-- Problem statement --
In the entries below, the lines from the one with "I to R at position 49 left" through the one with "I to R at position 49, among" are to be copied exactly; both ends count.

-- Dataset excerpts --
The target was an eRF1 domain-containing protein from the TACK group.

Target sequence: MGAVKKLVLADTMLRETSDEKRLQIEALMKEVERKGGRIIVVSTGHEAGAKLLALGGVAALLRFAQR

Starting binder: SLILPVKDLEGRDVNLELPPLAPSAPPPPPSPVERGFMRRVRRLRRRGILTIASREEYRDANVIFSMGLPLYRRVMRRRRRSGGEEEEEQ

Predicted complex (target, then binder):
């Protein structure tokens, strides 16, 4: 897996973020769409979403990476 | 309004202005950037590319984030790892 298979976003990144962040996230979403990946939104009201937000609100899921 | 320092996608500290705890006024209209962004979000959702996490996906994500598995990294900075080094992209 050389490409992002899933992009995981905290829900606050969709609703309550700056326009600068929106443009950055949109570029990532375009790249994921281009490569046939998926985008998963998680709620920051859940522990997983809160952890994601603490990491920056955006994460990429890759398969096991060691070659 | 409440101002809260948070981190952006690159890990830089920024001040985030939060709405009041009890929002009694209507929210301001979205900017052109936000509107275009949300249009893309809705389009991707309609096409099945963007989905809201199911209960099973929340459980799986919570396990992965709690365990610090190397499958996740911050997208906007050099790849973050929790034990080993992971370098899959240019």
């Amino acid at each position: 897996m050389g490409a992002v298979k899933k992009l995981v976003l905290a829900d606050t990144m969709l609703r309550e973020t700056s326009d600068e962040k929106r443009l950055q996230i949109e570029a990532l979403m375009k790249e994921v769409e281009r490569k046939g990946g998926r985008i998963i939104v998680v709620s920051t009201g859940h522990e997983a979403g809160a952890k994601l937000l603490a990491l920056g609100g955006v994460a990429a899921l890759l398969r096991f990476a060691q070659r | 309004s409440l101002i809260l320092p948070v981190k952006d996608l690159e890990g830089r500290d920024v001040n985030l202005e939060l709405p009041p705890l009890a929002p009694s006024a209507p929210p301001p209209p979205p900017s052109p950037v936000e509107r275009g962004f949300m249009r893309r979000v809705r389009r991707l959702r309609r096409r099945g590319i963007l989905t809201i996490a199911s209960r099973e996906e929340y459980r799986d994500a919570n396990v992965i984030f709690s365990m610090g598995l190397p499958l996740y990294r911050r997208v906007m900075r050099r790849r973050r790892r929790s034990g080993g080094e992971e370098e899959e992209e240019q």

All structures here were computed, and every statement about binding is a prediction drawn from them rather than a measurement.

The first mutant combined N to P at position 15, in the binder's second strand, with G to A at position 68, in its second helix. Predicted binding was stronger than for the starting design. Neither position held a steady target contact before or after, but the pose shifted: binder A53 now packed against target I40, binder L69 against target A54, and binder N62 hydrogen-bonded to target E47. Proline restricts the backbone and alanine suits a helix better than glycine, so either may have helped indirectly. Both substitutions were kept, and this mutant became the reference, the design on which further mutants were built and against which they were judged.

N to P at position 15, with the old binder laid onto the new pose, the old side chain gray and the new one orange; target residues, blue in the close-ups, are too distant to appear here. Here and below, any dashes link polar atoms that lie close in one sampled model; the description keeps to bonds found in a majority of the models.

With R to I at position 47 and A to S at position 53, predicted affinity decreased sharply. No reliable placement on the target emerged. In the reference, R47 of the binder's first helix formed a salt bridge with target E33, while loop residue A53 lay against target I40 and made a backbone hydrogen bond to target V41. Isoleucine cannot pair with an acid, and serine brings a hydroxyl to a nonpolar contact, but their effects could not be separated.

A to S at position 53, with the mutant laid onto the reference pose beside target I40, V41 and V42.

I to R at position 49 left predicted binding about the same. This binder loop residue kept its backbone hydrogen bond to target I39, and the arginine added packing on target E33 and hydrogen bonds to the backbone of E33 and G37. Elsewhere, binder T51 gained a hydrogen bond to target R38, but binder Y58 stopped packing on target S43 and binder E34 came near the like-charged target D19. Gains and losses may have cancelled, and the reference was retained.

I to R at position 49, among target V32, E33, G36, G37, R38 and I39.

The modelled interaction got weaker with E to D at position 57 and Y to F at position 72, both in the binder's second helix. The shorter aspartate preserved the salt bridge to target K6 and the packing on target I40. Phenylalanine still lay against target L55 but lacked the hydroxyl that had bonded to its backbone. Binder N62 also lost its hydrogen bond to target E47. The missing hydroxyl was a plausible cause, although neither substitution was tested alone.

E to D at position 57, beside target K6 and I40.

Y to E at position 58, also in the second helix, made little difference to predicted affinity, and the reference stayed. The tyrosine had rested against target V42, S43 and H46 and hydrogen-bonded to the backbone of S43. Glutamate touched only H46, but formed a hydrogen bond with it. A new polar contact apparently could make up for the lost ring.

-- Response to this task --
I to R at position 49 left predicted binding about the same. This binder loop residue kept its backbone hydrogen bond to target I39, and the arginine added packing on target E33 and hydrogen bonds to the backbone of E33 and G37. Elsewhere, binder T51 gained a hydrogen bond to target R38, but binder Y58 stopped packing on target S43 and binder E34 came near the like-charged target D19. Gains and losses may have cancelled, and the reference was retained.

I to R at position 49, among target V32, E33, G36, G37, R38 and I39.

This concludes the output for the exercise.